My husband just told me that he doesn’t really see the K/G problem and that it’s just me. Is it just me or does anyone else think it’s awkward/clunky/confusing? (I’m willing to accept it’s just me so don’t feel bad telling me it is.)


I definitely see it. I don’t think it’s a huge problem, per se–I think K endings would still work if you loved the name–but if that’s a variable you want to eliminate, I can understand why. My last name begins with a D, and I don’t want a first name ending in T, eliminating [name]Barrett[/name] and [name]Bridget[/name], for the same reason. You may like [name]Luca[/name] or [name]Lucas[/name], by the way.

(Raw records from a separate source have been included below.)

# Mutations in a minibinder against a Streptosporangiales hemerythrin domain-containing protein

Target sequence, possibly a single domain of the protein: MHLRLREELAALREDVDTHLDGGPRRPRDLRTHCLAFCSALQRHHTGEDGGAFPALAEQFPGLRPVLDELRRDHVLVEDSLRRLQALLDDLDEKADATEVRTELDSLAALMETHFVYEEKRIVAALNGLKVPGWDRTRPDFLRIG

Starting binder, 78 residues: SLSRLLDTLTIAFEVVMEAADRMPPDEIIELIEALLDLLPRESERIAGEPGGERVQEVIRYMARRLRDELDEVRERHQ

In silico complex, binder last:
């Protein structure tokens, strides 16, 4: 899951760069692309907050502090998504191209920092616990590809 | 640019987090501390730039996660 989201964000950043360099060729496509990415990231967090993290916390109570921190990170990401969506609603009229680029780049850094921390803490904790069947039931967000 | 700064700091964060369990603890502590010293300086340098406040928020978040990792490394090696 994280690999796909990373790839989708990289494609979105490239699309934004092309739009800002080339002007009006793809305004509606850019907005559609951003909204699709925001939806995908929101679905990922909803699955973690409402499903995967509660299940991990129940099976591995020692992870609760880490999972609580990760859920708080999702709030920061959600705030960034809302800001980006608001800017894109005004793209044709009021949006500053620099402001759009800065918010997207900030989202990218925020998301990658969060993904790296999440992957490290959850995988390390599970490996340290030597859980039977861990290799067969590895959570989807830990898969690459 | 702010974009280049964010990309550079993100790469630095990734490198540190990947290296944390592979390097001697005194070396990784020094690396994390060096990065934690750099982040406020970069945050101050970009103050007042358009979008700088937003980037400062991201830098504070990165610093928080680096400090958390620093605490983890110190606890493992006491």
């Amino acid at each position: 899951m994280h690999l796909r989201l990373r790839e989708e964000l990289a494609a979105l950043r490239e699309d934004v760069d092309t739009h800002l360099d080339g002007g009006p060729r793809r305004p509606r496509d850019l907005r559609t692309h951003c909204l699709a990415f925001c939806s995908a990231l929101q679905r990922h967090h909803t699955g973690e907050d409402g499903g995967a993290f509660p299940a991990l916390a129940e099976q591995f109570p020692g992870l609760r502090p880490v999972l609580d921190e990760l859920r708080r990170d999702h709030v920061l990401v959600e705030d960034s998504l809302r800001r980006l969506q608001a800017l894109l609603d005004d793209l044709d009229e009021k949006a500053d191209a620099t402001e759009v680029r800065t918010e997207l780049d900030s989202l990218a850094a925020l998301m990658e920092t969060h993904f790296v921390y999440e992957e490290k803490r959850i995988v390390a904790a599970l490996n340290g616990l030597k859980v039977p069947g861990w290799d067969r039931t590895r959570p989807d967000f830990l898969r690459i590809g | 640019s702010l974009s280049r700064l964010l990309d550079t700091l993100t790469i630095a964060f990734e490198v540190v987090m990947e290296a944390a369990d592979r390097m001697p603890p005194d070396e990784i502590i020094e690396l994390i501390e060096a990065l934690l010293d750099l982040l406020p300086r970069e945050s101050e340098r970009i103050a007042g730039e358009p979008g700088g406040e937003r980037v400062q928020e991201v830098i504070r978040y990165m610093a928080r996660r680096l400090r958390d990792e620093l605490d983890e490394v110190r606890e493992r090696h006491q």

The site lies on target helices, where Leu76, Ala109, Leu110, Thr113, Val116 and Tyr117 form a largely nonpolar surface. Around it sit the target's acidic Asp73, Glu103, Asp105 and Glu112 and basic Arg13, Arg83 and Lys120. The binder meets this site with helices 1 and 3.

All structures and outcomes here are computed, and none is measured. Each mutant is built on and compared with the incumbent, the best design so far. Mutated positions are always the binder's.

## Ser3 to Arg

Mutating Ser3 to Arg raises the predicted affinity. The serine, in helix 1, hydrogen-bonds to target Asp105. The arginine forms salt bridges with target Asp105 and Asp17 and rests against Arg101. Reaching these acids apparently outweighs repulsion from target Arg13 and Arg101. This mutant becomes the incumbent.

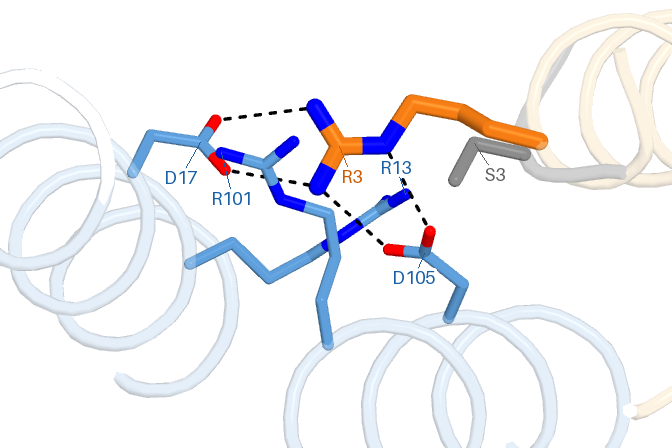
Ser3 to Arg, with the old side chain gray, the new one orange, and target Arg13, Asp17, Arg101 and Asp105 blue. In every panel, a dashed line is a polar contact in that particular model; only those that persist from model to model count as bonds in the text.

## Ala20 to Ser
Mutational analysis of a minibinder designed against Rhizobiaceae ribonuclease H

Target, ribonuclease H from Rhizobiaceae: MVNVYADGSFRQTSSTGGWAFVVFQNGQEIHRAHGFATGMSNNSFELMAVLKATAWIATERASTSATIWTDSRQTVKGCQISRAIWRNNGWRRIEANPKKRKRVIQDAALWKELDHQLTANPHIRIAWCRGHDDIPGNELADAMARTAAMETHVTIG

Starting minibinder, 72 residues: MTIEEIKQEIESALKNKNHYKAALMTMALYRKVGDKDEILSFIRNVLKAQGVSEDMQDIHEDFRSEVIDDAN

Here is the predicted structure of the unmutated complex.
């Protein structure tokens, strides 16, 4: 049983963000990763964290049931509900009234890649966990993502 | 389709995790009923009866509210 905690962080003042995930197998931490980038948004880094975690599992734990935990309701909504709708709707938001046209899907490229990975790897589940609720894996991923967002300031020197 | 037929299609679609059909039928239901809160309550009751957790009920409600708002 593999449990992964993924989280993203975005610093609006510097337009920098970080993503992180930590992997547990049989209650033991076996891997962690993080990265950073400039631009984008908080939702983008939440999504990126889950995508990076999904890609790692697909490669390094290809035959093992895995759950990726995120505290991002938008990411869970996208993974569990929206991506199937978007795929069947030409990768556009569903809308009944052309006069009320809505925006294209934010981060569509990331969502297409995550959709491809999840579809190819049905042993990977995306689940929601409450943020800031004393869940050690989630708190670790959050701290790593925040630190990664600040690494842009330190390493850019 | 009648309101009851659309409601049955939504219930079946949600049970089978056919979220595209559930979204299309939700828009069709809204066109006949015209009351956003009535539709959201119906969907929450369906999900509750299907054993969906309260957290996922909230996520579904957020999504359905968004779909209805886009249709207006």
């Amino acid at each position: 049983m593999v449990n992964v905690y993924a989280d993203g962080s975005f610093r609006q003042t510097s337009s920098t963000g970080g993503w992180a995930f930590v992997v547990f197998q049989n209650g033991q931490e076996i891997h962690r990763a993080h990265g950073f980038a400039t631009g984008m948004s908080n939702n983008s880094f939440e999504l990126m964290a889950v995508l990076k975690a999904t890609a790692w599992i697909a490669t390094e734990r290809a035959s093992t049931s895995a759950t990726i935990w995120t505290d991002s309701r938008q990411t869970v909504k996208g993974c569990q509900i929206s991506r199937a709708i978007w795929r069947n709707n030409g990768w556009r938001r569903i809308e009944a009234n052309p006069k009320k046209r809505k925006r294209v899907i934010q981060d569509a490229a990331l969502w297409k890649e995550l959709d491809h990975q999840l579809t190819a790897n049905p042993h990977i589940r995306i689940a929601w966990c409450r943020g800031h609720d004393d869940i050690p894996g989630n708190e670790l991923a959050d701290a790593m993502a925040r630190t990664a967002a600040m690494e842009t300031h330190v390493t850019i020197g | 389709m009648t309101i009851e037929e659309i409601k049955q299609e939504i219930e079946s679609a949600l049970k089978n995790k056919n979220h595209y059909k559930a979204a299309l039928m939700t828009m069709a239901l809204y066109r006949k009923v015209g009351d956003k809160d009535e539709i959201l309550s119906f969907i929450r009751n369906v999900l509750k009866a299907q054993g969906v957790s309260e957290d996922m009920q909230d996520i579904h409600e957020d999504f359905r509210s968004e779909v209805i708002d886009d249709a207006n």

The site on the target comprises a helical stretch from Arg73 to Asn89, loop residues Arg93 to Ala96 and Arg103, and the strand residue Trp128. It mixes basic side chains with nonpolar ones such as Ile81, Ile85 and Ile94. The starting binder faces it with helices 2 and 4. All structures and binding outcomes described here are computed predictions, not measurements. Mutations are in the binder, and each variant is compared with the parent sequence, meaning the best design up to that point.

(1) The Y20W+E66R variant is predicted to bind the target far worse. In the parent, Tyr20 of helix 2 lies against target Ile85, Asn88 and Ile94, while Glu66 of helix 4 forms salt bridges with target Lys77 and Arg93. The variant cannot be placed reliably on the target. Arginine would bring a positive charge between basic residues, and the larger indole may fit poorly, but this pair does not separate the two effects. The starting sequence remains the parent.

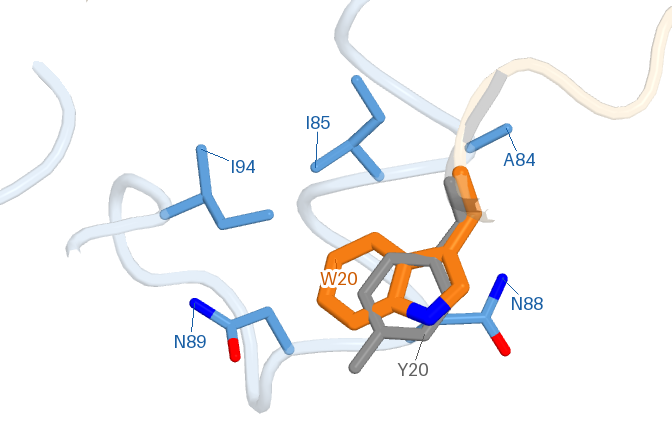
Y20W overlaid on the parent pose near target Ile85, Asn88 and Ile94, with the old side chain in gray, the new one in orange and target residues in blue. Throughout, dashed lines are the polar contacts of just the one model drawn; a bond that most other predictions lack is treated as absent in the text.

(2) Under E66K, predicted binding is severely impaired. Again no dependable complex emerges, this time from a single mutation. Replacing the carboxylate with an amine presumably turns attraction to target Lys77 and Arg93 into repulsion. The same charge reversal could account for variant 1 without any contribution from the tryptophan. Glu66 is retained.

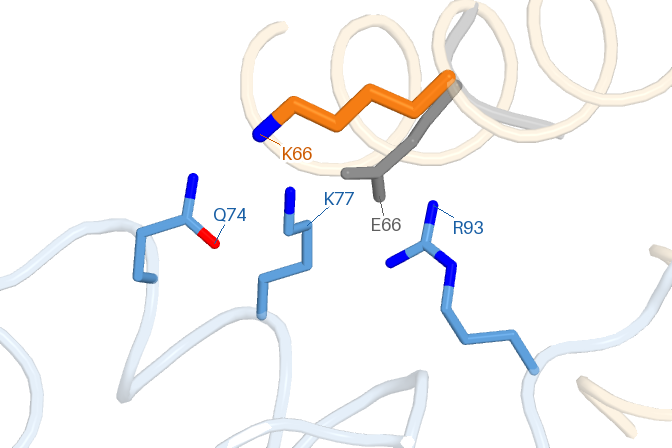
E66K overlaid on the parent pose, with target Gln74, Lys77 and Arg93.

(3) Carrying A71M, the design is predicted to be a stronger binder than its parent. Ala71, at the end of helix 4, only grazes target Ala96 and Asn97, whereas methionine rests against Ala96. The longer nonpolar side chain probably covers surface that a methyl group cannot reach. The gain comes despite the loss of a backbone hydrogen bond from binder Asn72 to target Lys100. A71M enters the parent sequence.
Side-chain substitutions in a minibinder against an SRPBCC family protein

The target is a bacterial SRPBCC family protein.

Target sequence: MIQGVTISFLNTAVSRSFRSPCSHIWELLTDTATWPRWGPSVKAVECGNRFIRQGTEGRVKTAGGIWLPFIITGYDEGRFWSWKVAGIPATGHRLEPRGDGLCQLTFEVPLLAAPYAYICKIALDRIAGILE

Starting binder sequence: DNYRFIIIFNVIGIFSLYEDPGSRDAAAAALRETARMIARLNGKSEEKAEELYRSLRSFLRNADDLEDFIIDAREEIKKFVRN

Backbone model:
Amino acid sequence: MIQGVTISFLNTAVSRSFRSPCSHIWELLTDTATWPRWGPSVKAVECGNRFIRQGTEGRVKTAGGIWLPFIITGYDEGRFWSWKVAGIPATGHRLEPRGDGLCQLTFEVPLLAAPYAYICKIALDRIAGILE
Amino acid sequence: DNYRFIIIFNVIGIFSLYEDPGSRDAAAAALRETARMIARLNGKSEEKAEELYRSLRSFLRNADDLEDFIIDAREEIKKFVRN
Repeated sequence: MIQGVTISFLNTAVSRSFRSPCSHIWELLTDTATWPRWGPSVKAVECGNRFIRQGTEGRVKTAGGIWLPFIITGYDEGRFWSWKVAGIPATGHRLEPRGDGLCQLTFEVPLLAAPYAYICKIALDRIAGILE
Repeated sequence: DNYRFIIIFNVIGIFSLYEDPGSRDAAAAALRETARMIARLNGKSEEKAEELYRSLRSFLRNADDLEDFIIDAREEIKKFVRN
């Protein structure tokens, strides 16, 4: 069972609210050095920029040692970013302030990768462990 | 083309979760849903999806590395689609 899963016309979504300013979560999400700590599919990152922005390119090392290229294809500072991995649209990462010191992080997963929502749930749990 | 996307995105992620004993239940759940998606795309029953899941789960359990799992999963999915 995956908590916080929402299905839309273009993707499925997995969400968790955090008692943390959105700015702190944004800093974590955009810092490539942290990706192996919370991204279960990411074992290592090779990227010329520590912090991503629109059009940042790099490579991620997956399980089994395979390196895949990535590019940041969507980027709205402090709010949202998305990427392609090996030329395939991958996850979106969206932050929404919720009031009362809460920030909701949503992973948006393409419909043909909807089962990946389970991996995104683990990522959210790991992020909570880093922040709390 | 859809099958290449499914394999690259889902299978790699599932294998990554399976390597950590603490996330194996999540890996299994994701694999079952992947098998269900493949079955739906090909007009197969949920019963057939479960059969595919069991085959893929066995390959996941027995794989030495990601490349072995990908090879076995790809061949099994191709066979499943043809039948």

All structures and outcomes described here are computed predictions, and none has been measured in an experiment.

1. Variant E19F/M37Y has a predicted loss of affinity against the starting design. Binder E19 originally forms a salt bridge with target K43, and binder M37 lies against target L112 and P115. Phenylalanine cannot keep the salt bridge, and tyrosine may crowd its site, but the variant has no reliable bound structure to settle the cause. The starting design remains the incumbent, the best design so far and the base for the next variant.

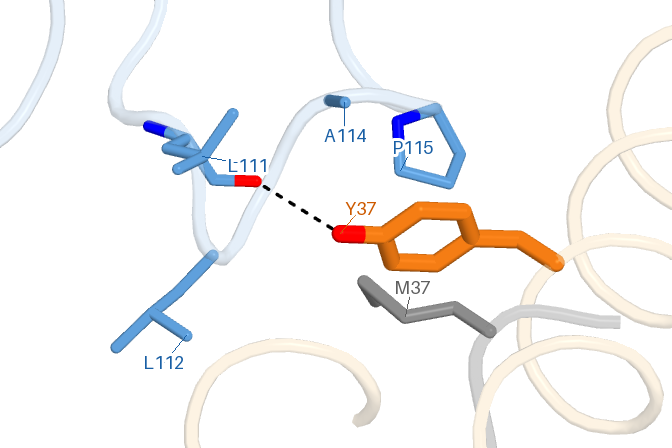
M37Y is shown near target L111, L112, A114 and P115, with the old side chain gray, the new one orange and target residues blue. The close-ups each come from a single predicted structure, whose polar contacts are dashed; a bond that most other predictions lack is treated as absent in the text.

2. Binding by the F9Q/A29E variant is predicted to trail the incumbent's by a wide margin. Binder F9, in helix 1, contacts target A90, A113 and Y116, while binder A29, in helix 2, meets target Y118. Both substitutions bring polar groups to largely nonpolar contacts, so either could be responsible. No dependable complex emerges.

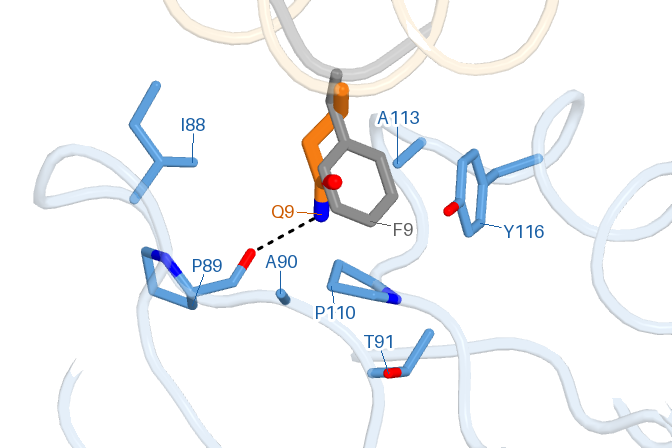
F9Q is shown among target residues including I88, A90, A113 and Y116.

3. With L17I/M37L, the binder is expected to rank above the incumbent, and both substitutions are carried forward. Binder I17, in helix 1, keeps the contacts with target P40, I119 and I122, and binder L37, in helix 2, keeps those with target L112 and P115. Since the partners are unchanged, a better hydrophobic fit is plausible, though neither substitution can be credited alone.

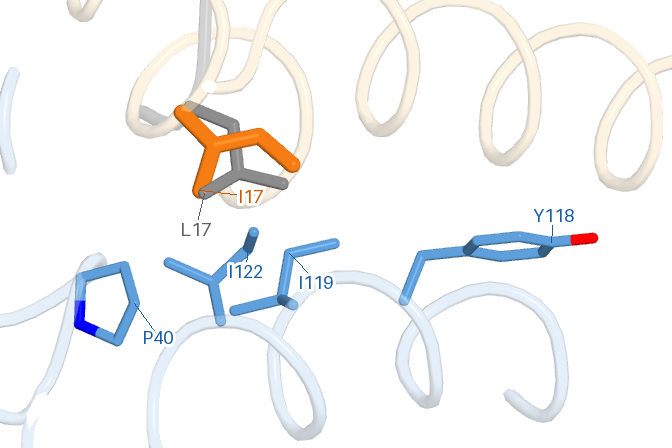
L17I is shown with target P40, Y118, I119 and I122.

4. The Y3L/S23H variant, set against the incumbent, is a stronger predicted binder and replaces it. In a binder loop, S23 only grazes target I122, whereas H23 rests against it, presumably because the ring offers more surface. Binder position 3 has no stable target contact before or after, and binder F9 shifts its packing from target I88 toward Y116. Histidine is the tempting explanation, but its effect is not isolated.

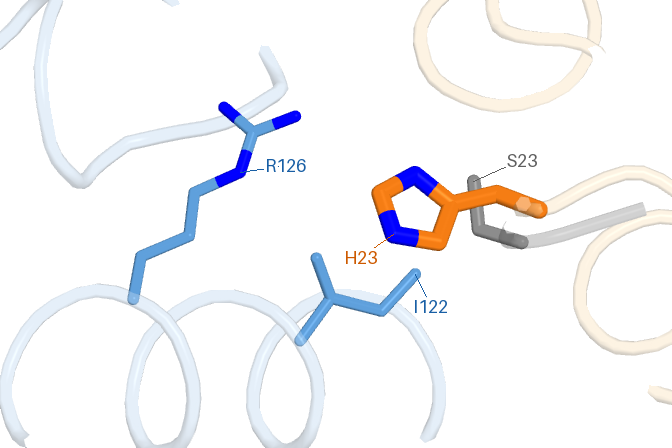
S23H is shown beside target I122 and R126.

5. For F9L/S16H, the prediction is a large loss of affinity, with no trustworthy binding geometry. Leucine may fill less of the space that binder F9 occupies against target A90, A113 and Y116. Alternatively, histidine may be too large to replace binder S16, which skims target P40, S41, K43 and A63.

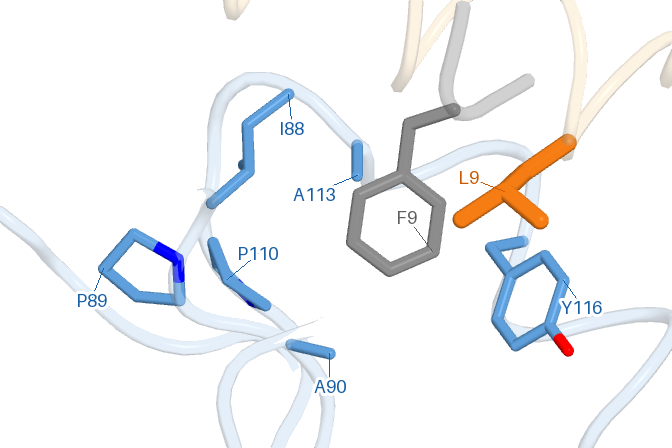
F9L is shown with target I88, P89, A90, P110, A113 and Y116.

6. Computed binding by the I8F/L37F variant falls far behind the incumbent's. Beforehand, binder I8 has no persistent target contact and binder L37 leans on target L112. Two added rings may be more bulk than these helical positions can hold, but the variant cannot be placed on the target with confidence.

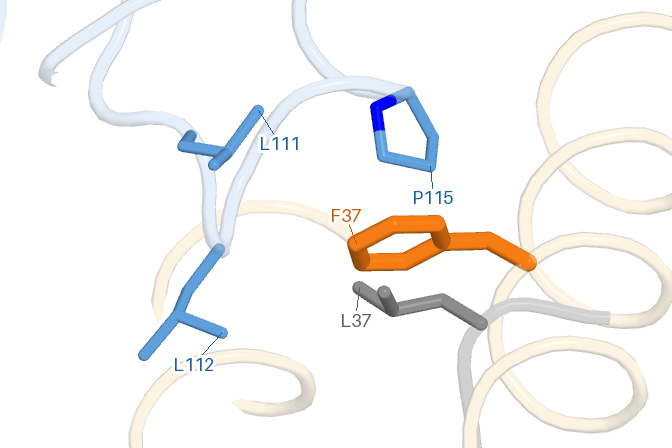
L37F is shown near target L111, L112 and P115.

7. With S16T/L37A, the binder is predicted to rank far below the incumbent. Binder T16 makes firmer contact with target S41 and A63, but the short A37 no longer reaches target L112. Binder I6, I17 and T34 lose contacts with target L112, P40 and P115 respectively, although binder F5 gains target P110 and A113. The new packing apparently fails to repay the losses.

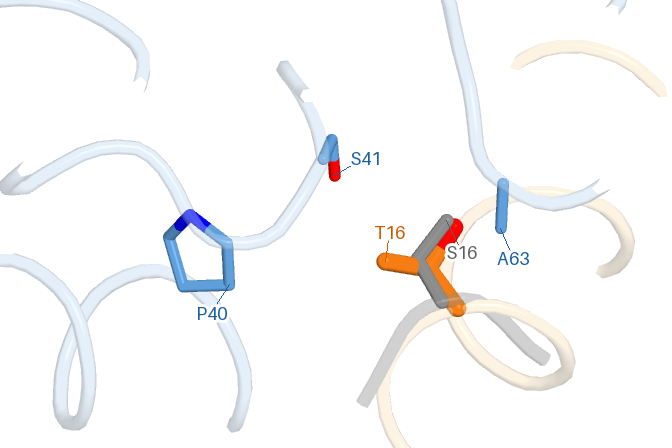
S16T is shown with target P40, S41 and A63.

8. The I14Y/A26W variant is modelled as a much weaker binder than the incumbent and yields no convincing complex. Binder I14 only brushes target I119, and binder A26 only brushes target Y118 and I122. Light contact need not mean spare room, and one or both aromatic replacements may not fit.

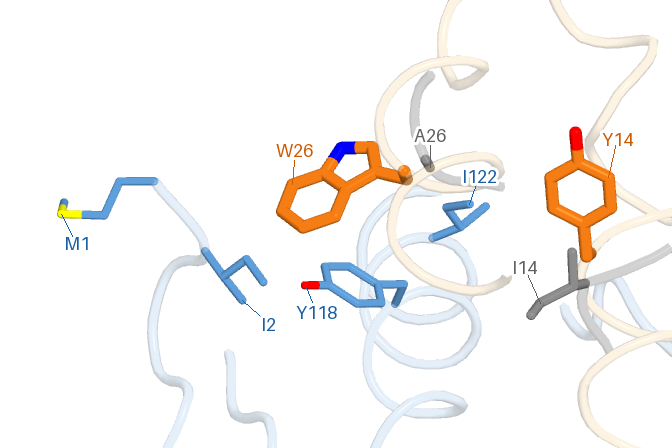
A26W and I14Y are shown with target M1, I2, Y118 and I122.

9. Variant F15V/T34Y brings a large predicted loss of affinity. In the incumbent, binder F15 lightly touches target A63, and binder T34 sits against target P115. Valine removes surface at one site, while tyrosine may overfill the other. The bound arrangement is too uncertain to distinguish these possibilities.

I don’t think it is an issue. I repeated the names [name]Jake[/name] and [name]Luke[/name] with several last names that start with a hard G, and I naturally put enough emphasis on both names that it comes out sounding fine.

It’s a bit awkward, but it works fine for [name]Zach[/name] Galifianakis.

(Is Galifiniakis a hard “g”? I get confused sometimes. If not, then substitute [name]Jake[/name] Gyllenhaal.)

I wouldn’t discount a name I really love because of it.

If you want some science: you are right-- both K and G are classed as ‘velar’ sounds, meaning they’re made in the same part of the mouth. G simply has more ‘voice’ than K. [Only G and K are velar sounds; other consonants are made slightly differently with different parts of the mouth].